> [Work request]
Copy the lines below verbatim. Begin with the first and end with the line containing "The target is".

Dataset items
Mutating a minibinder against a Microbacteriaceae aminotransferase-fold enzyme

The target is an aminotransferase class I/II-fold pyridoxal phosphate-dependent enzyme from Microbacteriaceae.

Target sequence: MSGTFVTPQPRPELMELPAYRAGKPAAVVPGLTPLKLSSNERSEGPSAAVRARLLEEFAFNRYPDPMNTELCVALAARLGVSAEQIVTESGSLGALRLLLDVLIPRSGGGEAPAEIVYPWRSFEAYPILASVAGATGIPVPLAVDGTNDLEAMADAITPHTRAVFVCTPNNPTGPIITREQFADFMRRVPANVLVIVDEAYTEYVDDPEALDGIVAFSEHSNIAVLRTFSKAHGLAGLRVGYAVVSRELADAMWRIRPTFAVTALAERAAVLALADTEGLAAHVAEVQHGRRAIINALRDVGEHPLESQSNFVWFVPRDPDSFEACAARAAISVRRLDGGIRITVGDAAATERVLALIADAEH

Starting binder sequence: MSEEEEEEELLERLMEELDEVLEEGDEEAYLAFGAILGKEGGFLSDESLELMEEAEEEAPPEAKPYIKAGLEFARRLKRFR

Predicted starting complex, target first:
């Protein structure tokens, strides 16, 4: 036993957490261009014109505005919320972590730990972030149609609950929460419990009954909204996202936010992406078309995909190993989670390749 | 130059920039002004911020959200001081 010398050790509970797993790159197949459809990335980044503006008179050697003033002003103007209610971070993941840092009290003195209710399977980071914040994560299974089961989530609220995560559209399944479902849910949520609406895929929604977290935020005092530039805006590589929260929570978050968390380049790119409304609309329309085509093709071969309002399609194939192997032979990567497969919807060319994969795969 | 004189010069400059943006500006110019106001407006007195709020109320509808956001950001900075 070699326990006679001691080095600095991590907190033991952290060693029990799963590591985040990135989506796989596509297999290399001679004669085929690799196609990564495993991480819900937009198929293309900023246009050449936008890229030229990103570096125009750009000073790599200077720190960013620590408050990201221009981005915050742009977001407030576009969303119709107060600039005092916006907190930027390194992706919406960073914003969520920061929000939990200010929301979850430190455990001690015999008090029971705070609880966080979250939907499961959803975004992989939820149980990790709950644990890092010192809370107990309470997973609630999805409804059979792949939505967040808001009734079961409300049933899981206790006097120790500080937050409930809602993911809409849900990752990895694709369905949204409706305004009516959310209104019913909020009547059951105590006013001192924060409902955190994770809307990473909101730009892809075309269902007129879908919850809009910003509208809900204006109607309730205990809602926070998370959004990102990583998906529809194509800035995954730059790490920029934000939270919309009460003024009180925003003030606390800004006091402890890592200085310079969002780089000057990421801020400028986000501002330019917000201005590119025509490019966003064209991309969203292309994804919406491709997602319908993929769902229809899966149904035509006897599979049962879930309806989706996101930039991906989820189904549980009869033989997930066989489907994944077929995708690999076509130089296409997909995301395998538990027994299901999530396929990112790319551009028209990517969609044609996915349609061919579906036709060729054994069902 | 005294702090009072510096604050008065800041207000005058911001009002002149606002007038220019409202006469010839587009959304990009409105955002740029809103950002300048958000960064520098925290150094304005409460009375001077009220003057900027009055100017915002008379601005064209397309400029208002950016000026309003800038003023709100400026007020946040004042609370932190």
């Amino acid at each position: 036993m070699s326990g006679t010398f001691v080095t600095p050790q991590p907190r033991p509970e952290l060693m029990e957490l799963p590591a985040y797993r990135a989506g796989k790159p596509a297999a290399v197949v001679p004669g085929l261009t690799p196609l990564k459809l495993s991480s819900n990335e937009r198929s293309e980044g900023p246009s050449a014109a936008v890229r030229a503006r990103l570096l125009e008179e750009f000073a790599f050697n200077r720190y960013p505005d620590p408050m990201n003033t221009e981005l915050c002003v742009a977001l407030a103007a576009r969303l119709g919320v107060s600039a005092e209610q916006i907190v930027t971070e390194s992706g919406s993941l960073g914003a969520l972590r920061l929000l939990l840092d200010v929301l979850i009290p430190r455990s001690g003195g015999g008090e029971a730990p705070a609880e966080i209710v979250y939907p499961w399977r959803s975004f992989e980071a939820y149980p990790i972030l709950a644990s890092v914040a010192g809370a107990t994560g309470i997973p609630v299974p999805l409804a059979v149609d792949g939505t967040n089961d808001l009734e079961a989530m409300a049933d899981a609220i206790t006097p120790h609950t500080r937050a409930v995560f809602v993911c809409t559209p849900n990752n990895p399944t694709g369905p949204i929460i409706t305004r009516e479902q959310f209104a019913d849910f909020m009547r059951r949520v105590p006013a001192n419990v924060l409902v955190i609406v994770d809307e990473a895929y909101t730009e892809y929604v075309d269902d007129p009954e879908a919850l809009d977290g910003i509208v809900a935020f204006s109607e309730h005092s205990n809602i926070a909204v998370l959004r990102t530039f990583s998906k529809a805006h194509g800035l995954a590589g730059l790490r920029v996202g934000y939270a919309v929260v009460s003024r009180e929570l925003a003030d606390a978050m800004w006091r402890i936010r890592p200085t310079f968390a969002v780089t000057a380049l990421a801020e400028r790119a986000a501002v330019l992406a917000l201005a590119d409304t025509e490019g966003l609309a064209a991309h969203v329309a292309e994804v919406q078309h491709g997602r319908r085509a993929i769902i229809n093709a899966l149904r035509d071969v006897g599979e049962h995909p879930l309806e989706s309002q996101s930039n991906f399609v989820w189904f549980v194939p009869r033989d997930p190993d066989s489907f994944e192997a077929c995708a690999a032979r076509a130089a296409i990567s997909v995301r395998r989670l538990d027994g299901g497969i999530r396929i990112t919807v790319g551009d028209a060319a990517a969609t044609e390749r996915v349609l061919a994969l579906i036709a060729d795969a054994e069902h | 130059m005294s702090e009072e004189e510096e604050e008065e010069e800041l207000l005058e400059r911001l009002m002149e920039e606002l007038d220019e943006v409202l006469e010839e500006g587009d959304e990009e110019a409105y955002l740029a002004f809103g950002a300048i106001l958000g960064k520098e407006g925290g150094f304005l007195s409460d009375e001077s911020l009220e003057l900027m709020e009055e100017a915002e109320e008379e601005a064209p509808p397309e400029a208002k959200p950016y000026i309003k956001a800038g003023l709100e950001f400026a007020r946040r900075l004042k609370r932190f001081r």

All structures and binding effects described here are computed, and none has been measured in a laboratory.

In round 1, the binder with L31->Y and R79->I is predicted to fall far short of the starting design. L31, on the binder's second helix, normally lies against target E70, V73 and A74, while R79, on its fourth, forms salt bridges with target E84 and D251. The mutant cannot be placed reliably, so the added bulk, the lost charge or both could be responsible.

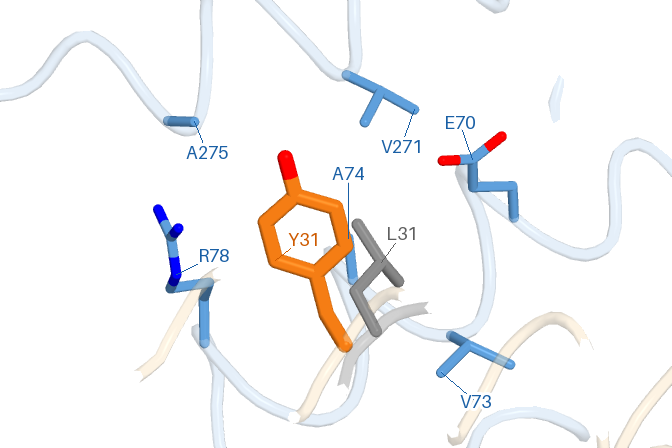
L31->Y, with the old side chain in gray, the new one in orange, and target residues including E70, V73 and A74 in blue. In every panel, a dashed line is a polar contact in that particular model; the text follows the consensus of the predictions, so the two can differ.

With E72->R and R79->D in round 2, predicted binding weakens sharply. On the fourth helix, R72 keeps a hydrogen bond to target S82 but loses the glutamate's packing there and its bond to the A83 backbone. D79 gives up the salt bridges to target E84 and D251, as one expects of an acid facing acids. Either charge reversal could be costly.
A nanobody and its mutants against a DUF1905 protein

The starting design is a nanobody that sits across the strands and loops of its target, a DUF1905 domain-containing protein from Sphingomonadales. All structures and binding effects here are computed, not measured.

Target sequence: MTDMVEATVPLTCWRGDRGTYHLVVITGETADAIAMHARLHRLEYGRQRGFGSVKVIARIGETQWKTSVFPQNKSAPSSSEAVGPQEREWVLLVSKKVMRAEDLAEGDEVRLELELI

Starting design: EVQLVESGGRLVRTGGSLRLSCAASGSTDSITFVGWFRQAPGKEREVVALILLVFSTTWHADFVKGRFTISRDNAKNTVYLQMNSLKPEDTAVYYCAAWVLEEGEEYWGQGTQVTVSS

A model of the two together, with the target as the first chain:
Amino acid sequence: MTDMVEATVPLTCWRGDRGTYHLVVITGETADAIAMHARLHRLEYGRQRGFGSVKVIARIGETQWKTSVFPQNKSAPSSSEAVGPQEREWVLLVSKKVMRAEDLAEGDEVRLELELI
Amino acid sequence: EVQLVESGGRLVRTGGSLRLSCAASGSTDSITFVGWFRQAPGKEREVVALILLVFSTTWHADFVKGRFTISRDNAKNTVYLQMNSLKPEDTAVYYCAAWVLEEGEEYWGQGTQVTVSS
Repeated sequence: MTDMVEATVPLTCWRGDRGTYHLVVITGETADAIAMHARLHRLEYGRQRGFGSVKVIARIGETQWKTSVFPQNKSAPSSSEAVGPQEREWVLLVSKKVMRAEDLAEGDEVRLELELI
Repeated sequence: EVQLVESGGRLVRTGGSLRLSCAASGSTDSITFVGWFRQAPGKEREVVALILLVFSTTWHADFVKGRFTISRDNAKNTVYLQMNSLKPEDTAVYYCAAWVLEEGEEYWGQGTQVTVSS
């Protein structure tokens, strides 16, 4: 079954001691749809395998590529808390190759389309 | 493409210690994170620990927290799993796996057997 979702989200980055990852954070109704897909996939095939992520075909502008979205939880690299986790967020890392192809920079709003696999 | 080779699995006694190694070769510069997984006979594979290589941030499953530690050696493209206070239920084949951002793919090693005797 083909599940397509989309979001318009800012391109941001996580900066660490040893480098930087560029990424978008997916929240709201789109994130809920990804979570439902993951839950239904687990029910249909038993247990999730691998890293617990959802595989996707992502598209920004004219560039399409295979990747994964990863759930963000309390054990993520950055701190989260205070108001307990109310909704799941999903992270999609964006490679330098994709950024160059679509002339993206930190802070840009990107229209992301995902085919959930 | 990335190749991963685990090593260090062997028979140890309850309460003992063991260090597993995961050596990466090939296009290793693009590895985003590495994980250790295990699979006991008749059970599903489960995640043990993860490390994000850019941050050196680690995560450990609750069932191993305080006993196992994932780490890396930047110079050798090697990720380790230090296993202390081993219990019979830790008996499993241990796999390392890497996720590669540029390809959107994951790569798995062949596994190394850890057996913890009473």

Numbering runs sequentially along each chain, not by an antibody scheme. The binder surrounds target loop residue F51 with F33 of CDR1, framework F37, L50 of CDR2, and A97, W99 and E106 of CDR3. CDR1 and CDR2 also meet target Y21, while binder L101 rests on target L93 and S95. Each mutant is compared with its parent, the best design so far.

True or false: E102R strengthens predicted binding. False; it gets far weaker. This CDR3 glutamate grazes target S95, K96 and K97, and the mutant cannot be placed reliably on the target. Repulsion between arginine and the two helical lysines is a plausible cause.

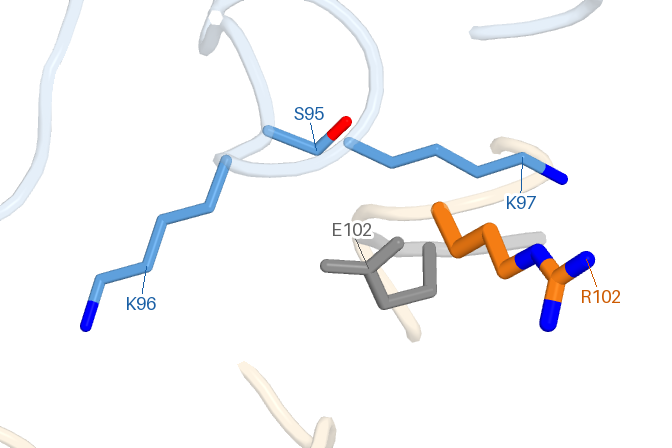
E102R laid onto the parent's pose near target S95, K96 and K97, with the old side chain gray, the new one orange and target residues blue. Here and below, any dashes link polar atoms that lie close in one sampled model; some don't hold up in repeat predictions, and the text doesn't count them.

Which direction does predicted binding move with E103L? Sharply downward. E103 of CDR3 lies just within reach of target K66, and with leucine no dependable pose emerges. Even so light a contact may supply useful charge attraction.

> [Result of the exercise]
Mutating a minibinder against a Microbacteriaceae aminotransferase-fold enzyme

The target is an aminotransferase class I/II-fold pyridoxal phosphate-dependent enzyme from Microbacteriaceae.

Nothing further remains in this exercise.